Louise Erdrich's newest novel, Tracks, came out this summer, as well. If you read her
two earlier novels, it is a must (and well worth the reading even if you have not). It is also
receiving a great deal of attention. In fact, as reported in Publishers Weekly last November,
Harper & Row bid the highest for the paperback rights to the novel, $600,000. They also
acquired an option on her fourth and last novel in this tetralogy, American Horse.
Projects
Brian Swann: "I've been noticing in my travels that Black Elk Speaks is being used in a number of courses, not just Native American Literature (e.g. courses on the Frontier, on 19th Century History, and so on). A collection of the best essays on B.E.S. would be very valuable (along the lines of Prentice Hall's Twentieth Century Views). . . . I was also thinking of putting together a collection of essays devoted entirely to the question of Translation. . . . there is a great need for such a volume. . . ."
{8}
Significant Other
In a recent issue of the ACLS Newsletter (Volume 1, No. 2, Winter 1988), an article ("National Council on the Humanities Considers 'Significance Issue' Once Again") has raised issues of concern to our members. The article summarizes the "Discussion Paper on the Encouragement of Synthetic, Broad, and Synoptic Projects in the Division of Research Programs" from the NEH Council, and reveals some interesting attitudes in two of its sections, from which I quote:
The discussion paper also includes two appendices. The first addresses issues relating to proposals to the Research Division Tools program for linguistic work on "apparently obscure Native American languages." The topic was selected because such proposals have reportedly been opposed as overly narrow or too specialized by some NEH professional staff and Council members.

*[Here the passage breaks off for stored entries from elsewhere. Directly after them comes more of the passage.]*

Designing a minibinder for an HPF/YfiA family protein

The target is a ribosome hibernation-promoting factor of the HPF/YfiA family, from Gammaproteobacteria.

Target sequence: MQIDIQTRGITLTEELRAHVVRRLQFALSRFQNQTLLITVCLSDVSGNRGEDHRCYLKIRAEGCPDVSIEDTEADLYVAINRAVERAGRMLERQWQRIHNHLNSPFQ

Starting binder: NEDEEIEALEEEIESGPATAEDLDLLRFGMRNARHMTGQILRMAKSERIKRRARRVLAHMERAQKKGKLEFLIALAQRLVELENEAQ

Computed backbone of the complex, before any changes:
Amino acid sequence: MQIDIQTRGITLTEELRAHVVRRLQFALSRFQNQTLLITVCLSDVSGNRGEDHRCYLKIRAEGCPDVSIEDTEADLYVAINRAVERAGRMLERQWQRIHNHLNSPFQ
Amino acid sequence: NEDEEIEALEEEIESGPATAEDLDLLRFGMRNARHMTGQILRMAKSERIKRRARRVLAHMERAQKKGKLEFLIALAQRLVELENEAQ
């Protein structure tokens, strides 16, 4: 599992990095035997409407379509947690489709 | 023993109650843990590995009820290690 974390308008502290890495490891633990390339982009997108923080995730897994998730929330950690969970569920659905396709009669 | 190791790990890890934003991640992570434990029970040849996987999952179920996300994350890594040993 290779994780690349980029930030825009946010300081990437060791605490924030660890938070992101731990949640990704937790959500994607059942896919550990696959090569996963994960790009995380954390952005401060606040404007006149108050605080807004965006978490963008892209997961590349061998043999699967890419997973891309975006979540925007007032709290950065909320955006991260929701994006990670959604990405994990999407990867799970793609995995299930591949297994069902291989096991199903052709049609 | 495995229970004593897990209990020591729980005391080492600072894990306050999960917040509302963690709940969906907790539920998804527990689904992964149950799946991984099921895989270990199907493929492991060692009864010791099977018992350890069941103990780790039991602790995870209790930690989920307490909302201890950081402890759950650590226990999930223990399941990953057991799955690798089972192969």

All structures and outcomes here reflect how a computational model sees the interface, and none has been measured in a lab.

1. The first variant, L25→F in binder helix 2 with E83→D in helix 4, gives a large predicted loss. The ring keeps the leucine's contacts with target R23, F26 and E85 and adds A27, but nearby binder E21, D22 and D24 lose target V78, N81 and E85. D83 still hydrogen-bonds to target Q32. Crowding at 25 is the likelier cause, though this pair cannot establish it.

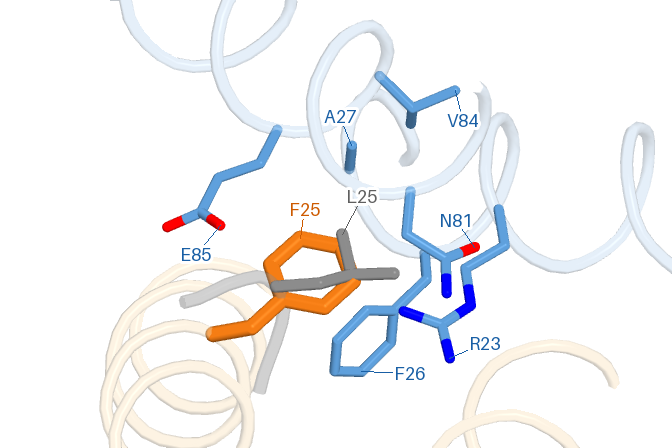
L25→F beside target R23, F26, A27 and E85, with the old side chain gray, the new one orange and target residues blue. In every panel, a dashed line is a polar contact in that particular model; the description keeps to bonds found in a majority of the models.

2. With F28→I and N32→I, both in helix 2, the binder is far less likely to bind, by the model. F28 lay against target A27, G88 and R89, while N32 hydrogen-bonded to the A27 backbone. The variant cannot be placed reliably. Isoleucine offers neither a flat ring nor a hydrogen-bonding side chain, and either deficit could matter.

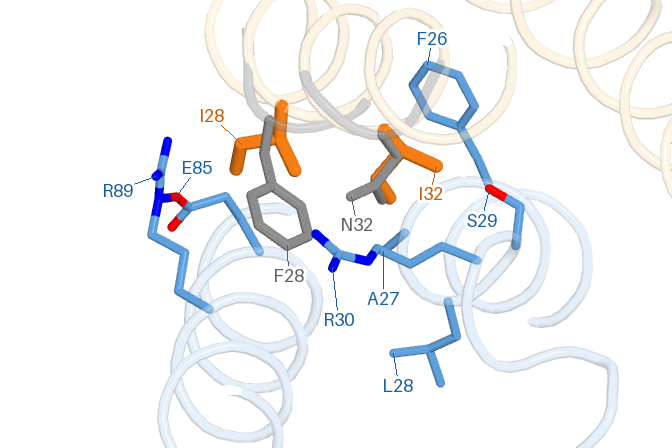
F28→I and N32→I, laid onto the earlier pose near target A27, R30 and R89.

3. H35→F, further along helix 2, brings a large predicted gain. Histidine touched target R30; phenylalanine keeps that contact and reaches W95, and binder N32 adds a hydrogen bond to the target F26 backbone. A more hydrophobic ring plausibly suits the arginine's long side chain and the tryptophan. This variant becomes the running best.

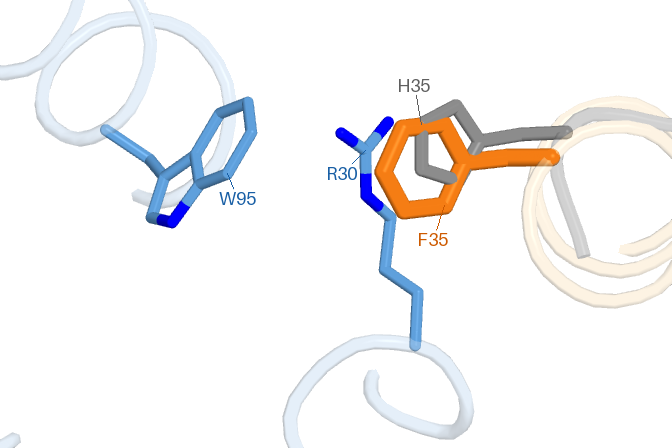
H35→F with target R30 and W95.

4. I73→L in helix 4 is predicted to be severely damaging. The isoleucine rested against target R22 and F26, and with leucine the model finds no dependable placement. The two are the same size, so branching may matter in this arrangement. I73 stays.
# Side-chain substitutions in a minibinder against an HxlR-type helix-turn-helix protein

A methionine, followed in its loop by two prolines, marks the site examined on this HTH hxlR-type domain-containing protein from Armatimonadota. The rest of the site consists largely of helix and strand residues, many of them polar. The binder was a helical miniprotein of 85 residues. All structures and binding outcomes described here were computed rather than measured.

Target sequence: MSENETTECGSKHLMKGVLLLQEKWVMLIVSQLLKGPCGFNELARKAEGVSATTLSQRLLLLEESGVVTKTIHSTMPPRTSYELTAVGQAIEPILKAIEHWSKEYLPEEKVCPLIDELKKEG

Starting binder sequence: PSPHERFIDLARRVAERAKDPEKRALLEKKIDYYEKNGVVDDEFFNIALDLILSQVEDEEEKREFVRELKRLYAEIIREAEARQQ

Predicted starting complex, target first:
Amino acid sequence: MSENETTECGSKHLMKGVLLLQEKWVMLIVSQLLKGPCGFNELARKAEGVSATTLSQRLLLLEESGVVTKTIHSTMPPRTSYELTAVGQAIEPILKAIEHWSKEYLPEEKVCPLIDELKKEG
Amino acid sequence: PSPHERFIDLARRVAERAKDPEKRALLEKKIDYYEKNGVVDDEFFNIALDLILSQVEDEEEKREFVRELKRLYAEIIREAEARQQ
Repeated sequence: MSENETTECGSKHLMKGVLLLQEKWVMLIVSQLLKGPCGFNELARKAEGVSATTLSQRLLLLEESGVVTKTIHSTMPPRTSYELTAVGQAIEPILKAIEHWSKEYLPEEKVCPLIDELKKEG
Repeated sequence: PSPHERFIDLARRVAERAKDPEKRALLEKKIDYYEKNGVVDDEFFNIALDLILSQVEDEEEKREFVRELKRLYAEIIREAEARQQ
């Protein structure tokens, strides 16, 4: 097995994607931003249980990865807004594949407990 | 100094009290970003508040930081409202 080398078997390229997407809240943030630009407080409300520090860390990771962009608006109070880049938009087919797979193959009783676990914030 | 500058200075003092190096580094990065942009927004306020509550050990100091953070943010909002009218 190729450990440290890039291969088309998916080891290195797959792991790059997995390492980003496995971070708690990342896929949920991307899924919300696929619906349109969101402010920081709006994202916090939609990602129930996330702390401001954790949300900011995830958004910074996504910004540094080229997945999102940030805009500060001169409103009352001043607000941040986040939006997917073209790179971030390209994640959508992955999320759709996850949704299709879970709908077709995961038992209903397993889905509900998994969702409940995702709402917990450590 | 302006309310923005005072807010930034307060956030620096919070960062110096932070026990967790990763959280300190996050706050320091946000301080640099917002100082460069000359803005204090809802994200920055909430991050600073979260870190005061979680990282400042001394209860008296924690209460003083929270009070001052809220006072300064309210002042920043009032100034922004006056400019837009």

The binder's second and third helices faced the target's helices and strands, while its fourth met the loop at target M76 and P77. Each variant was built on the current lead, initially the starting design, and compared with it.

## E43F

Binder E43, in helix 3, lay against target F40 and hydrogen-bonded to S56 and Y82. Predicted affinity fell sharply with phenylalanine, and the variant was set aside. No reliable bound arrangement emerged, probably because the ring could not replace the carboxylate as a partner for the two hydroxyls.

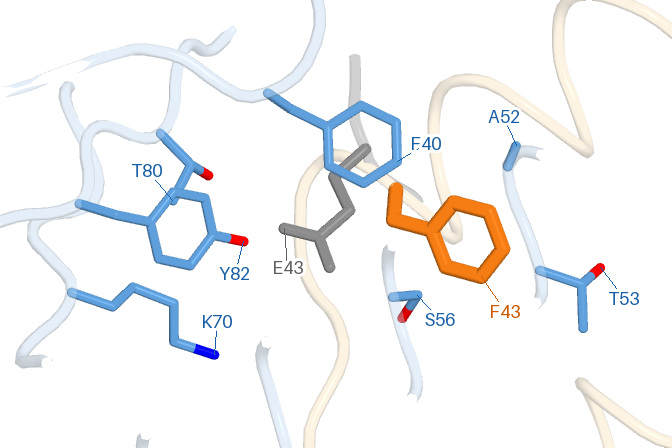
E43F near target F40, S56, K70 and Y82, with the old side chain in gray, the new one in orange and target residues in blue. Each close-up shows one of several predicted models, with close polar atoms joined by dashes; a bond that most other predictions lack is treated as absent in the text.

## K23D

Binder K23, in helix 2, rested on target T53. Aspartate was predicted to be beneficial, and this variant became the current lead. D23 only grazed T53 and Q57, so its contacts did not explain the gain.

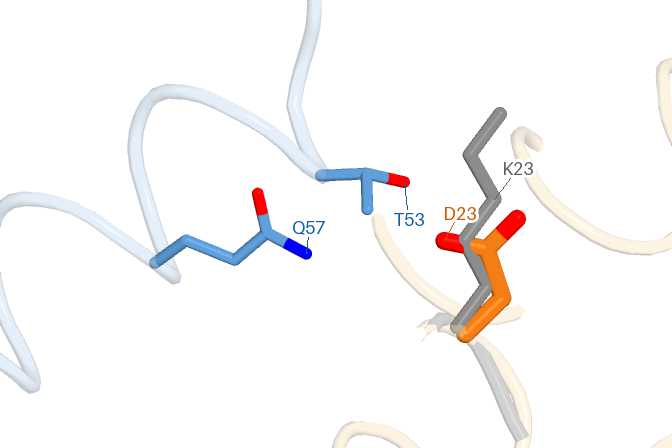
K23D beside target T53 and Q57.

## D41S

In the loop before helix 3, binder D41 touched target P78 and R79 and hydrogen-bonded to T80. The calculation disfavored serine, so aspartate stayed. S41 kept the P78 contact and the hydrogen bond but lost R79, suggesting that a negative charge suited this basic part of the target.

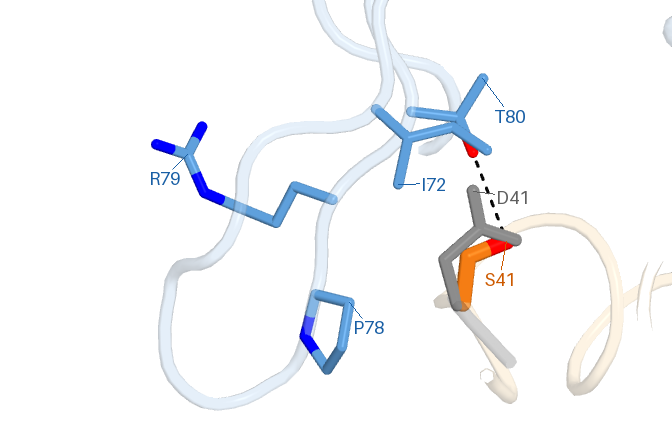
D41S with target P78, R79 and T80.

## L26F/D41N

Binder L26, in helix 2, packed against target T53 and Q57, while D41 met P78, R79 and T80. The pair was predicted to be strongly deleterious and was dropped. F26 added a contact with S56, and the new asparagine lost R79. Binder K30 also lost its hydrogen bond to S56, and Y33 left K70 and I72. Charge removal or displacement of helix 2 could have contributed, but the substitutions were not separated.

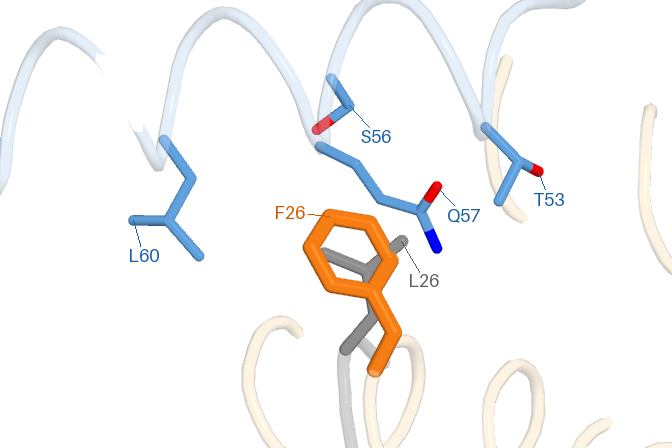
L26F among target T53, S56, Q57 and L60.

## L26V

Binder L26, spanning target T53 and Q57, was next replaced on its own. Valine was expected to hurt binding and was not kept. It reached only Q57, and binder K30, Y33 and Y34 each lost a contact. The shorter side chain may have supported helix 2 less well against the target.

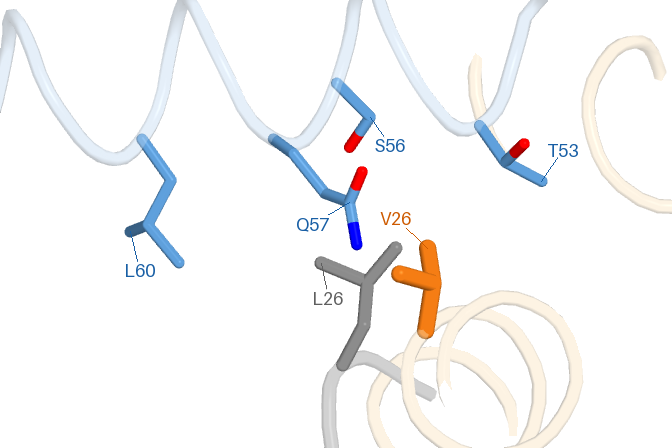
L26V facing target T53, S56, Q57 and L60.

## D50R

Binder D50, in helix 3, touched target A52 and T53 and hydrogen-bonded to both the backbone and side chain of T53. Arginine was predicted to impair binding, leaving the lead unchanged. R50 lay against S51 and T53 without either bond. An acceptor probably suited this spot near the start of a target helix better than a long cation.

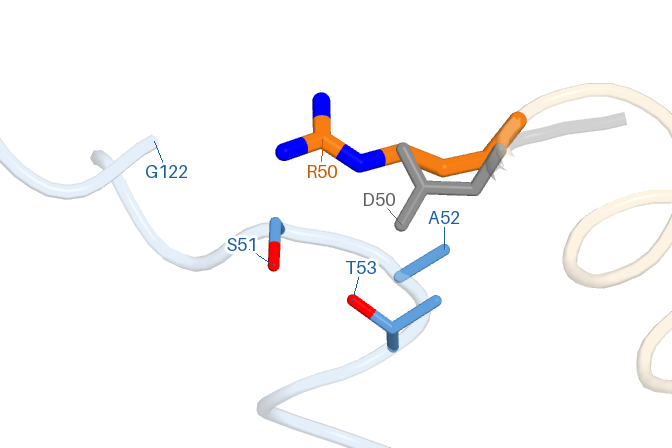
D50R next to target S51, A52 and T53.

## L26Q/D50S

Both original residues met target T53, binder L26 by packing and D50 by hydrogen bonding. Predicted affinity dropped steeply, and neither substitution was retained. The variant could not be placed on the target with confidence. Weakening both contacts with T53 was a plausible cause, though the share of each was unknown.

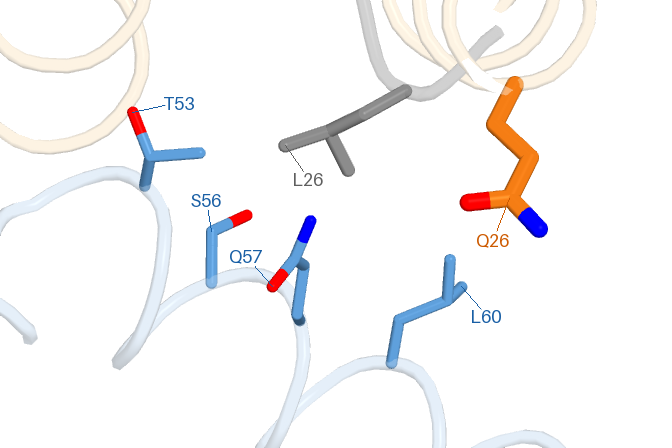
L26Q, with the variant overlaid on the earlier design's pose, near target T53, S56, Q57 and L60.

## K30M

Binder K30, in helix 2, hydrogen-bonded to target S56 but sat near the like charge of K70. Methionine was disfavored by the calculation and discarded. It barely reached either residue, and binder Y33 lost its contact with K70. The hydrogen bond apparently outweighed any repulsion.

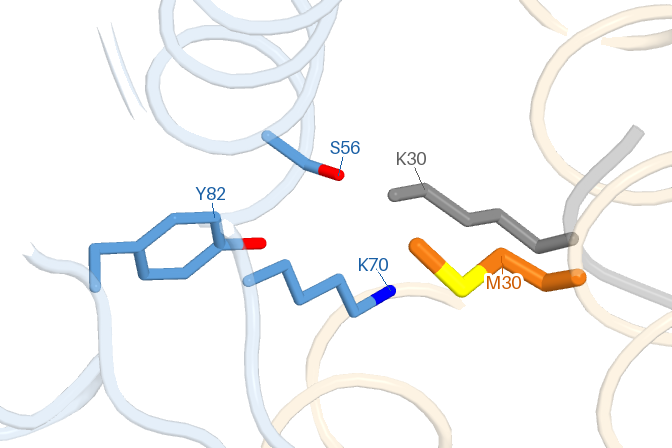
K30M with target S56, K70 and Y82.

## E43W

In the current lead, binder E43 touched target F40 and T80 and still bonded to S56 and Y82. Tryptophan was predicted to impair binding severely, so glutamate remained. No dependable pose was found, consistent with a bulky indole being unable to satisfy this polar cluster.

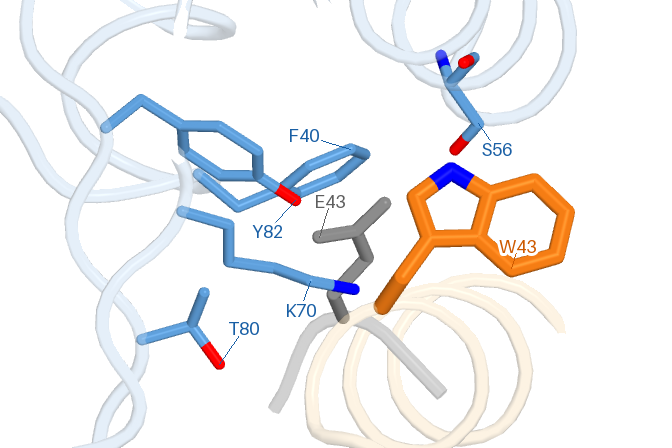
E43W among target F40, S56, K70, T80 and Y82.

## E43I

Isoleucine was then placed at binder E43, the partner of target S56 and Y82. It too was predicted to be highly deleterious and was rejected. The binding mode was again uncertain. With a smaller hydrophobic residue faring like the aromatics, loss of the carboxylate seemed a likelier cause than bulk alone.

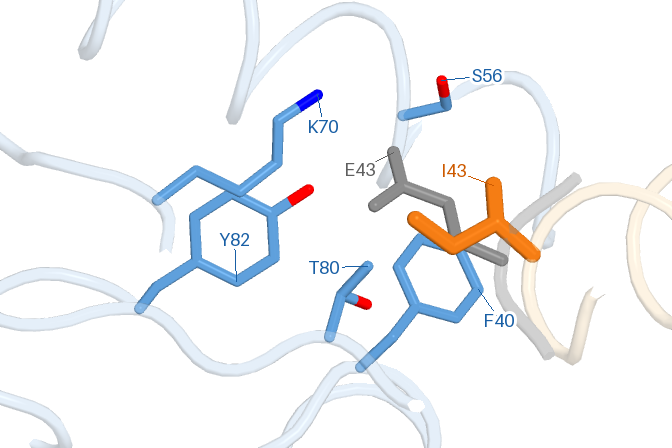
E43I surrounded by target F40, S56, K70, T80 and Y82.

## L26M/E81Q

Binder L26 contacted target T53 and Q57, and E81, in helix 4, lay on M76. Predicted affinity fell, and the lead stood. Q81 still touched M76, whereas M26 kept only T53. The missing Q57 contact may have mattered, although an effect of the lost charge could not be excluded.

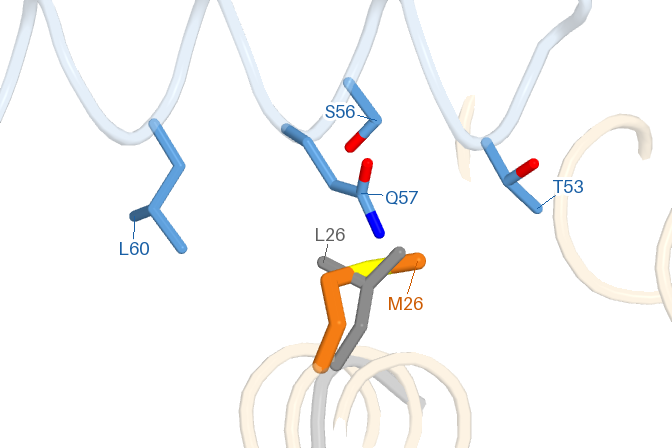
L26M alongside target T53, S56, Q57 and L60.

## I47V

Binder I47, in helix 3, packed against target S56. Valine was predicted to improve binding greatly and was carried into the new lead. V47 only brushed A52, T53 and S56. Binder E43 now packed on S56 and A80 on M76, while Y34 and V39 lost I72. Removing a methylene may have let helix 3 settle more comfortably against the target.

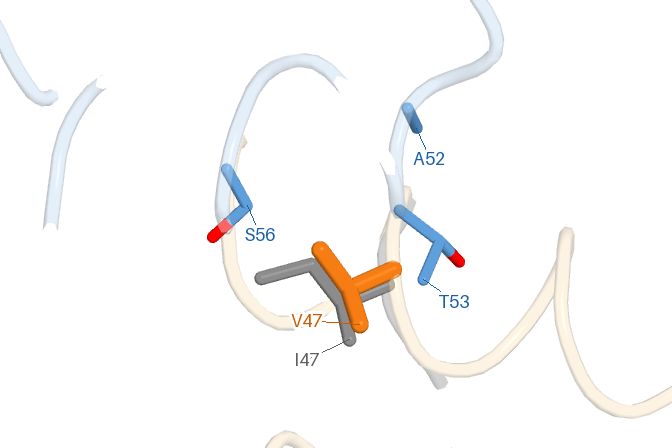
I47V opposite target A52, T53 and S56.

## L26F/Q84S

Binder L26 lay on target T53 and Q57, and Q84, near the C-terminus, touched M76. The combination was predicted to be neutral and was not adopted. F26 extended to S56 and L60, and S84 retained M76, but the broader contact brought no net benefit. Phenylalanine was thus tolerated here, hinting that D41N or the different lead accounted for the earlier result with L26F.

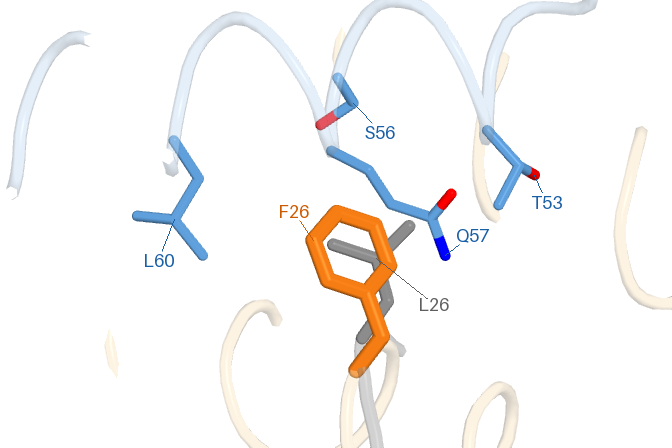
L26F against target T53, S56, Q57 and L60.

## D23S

And a few paragraphs later:
Mr. Berns [Professor Walter Berns] said that both he and Ms. Cheney object to spending
money on such small projects as American dictionaries with so few speakers. He said that he favored supporting projects for languages with literatures. Ms. Paolucci argued that oral literatires also need to be preserved. Leon Kass asked rhetorically, "Is anything sung or spoken by human beings of interest [to NEH]?" Mr. Kass called for measuring the degree of contribution (e.g. a Shakespeare or a Homer) and said that if a language has not developed a [written] literature, "then there is only the question of what helps the linguist."
I think I've heard this story before.
And the "Columbus: Countdown 1992" people have been active lately. Recently, I have received numerous press releases (about upcoming celebrations), fliers, and even an invitation to a $100 a person dinner on Fifth Avenue. If anyone is interested, more information may be gained from Columbus: Countdown 1992, 166-25 Powells Cove Blvd., Beechhurst, N.Y. 11357.
Has anyone heard of other plans for celebration?